Recorded data
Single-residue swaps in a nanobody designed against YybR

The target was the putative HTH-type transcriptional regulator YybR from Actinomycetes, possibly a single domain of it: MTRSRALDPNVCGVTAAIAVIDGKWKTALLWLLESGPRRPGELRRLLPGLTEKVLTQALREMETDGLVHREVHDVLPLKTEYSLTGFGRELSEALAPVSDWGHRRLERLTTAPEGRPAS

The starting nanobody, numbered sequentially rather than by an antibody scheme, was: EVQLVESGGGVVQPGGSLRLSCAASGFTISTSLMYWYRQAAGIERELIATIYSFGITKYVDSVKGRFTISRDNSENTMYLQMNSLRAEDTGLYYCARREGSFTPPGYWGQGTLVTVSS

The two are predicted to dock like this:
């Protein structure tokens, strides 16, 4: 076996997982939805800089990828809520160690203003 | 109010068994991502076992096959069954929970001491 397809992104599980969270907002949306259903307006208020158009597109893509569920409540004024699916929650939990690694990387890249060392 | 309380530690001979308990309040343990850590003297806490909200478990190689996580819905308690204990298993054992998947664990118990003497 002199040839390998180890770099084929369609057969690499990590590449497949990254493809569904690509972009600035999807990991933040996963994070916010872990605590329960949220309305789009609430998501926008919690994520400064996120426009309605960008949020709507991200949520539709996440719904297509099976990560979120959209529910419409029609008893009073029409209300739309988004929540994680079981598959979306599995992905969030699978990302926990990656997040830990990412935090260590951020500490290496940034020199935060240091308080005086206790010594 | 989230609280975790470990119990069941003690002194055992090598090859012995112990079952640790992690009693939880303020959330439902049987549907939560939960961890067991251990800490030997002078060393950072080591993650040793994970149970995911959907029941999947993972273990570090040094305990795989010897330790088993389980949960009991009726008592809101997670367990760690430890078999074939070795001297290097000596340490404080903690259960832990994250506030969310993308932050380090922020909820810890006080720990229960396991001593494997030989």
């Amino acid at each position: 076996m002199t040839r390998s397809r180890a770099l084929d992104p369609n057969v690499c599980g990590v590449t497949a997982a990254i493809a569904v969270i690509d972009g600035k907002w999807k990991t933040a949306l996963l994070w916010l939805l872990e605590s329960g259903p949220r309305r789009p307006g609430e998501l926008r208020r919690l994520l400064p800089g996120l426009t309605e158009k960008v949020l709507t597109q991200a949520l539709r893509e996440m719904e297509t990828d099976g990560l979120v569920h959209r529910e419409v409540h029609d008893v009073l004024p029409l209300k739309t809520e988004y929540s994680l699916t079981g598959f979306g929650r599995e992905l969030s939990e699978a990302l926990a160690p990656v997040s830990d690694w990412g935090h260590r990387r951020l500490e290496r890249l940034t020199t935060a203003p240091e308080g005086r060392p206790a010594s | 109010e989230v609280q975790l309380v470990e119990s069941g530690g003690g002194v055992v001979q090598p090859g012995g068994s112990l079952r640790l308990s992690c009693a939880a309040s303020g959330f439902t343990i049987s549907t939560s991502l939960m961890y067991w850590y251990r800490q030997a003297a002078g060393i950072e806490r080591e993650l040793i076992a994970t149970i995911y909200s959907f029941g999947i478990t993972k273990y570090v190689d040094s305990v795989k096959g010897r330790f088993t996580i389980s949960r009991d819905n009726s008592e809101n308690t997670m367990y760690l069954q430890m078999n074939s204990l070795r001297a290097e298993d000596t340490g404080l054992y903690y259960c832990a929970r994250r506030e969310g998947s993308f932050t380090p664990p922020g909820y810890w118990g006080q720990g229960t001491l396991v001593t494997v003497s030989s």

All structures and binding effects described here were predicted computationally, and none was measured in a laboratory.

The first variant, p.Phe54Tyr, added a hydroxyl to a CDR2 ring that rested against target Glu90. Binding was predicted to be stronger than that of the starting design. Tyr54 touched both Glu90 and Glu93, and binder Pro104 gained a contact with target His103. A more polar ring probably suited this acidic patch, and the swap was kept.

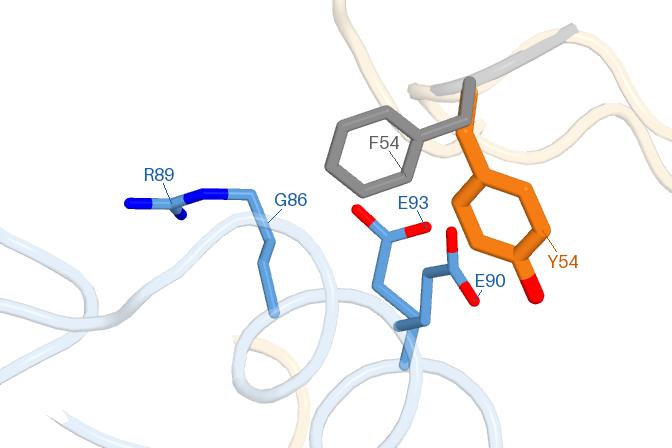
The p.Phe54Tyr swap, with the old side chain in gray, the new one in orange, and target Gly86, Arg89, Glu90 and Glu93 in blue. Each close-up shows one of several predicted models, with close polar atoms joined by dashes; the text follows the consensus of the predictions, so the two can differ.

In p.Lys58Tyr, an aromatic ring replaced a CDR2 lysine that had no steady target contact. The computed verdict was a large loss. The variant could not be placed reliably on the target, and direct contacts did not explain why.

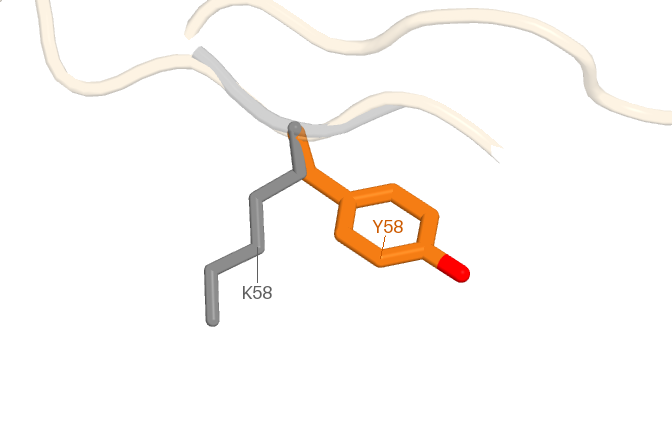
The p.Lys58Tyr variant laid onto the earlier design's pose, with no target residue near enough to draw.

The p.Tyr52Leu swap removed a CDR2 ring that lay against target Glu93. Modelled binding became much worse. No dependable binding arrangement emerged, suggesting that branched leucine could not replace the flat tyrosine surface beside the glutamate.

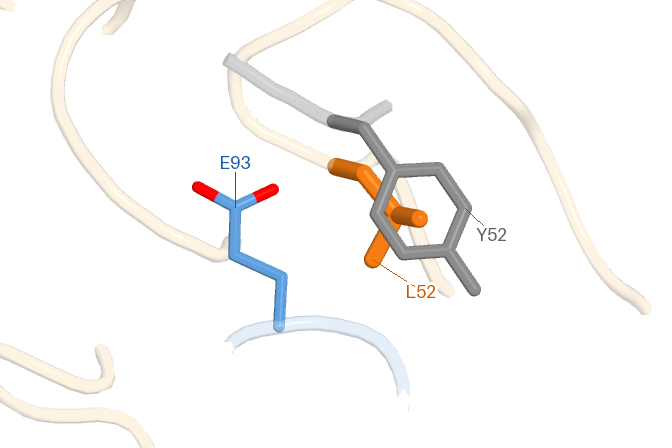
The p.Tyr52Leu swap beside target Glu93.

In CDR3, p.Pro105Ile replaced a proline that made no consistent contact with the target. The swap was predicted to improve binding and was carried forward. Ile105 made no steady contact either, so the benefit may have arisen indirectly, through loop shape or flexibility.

[YOUR INSTRUCTIONS] Could you set down the records above word for word, without any of the pictures?

[RESULT]
Single-residue swaps in a nanobody designed against YybR

The target was the putative HTH-type transcriptional regulator YybR from Actinomycetes, possibly a single domain of it: MTRSRALDPNVCGVTAAIAVIDGKWKTALLWLLESGPRRPGELRRLLPGLTEKVLTQALREMETDGLVHREVHDVLPLKTEYSLTGFGRELSEALAPVSDWGHRRLERLTTAPEGRPAS

The starting nanobody, numbered sequentially rather than by an antibody scheme, was: EVQLVESGGGVVQPGGSLRLSCAASGFTISTSLMYWYRQAAGIERELIATIYSFGITKYVDSVKGRFTISRDNSENTMYLQMNSLRAEDTGLYYCARREGSFTPPGYWGQGTLVTVSS

The two are predicted to dock like this:
């Protein structure tokens, strides 16, 4: 076996997982939805800089990828809520160690203003 | 109010068994991502076992096959069954929970001491 397809992104599980969270907002949306259903307006208020158009597109893509569920409540004024699916929650939990690694990387890249060392 | 309380530690001979308990309040343990850590003297806490909200478990190689996580819905308690204990298993054992998947664990118990003497 002199040839390998180890770099084929369609057969690499990590590449497949990254493809569904690509972009600035999807990991933040996963994070916010872990605590329960949220309305789009609430998501926008919690994520400064996120426009309605960008949020709507991200949520539709996440719904297509099976990560979120959209529910419409029609008893009073029409209300739309988004929540994680079981598959979306599995992905969030699978990302926990990656997040830990990412935090260590951020500490290496940034020199935060240091308080005086206790010594 | 989230609280975790470990119990069941003690002194055992090598090859012995112990079952640790992690009693939880303020959330439902049987549907939560939960961890067991251990800490030997002078060393950072080591993650040793994970149970995911959907029941999947993972273990570090040094305990795989010897330790088993389980949960009991009726008592809101997670367990760690430890078999074939070795001297290097000596340490404080903690259960832990994250506030969310993308932050380090922020909820810890006080720990229960396991001593494997030989």
């Amino acid at each position: 076996m002199t040839r390998s397809r180890a770099l084929d992104p369609n057969v690499c599980g990590v590449t497949a997982a990254i493809a569904v969270i690509d972009g600035k907002w999807k990991t933040a949306l996963l994070w916010l939805l872990e605590s329960g259903p949220r309305r789009p307006g609430e998501l926008r208020r919690l994520l400064p800089g996120l426009t309605e158009k960008v949020l709507t597109q991200a949520l539709r893509e996440m719904e297509t990828d099976g990560l979120v569920h959209r529910e419409v409540h029609d008893v009073l004024p029409l209300k739309t809520e988004y929540s994680l699916t079981g598959f979306g929650r599995e992905l969030s939990e699978a990302l926990a160690p990656v997040s830990d690694w990412g935090h260590r990387r951020l500490e290496r890249l940034t020199t935060a203003p240091e308080g005086r060392p206790a010594s | 109010e989230v609280q975790l309380v470990e119990s069941g530690g003690g002194v055992v001979q090598p090859g012995g068994s112990l079952r640790l308990s992690c009693a939880a309040s303020g959330f439902t343990i049987s549907t939560s991502l939960m961890y067991w850590y251990r800490q030997a003297a002078g060393i950072e806490r080591e993650l040793i076992a994970t149970i995911y909200s959907f029941g999947i478990t993972k273990y570090v190689d040094s305990v795989k096959g010897r330790f088993t996580i389980s949960r009991d819905n009726s008592e809101n308690t997670m367990y760690l069954q430890m078999n074939s204990l070795r001297a290097e298993d000596t340490g404080l054992y903690y259960c832990a929970r994250r506030e969310g998947s993308f932050t380090p664990p922020g909820y810890w118990g006080q720990g229960t001491l396991v001593t494997v003497s030989s």

All structures and binding effects described here were predicted computationally, and none was measured in a laboratory.

The first variant, p.Phe54Tyr, added a hydroxyl to a CDR2 ring that rested against target Glu90. Binding was predicted to be stronger than that of the starting design. Tyr54 touched both Glu90 and Glu93, and binder Pro104 gained a contact with target His103. A more polar ring probably suited this acidic patch, and the swap was kept.

The p.Phe54Tyr swap, with the old side chain in gray, the new one in orange, and target Gly86, Arg89, Glu90 and Glu93 in blue. Each close-up shows one of several predicted models, with close polar atoms joined by dashes; the text follows the consensus of the predictions, so the two can differ.

In p.Lys58Tyr, an aromatic ring replaced a CDR2 lysine that had no steady target contact. The computed verdict was a large loss. The variant could not be placed reliably on the target, and direct contacts did not explain why.

The p.Lys58Tyr variant laid onto the earlier design's pose, with no target residue near enough to draw.

The p.Tyr52Leu swap removed a CDR2 ring that lay against target Glu93. Modelled binding became much worse. No dependable binding arrangement emerged, suggesting that branched leucine could not replace the flat tyrosine surface beside the glutamate.

The p.Tyr52Leu swap beside target Glu93.

In CDR3, p.Pro105Ile replaced a proline that made no consistent contact with the target. The swap was predicted to improve binding and was carried forward. Ile105 made no steady contact either, so the benefit may have arisen indirectly, through loop shape or flexibility.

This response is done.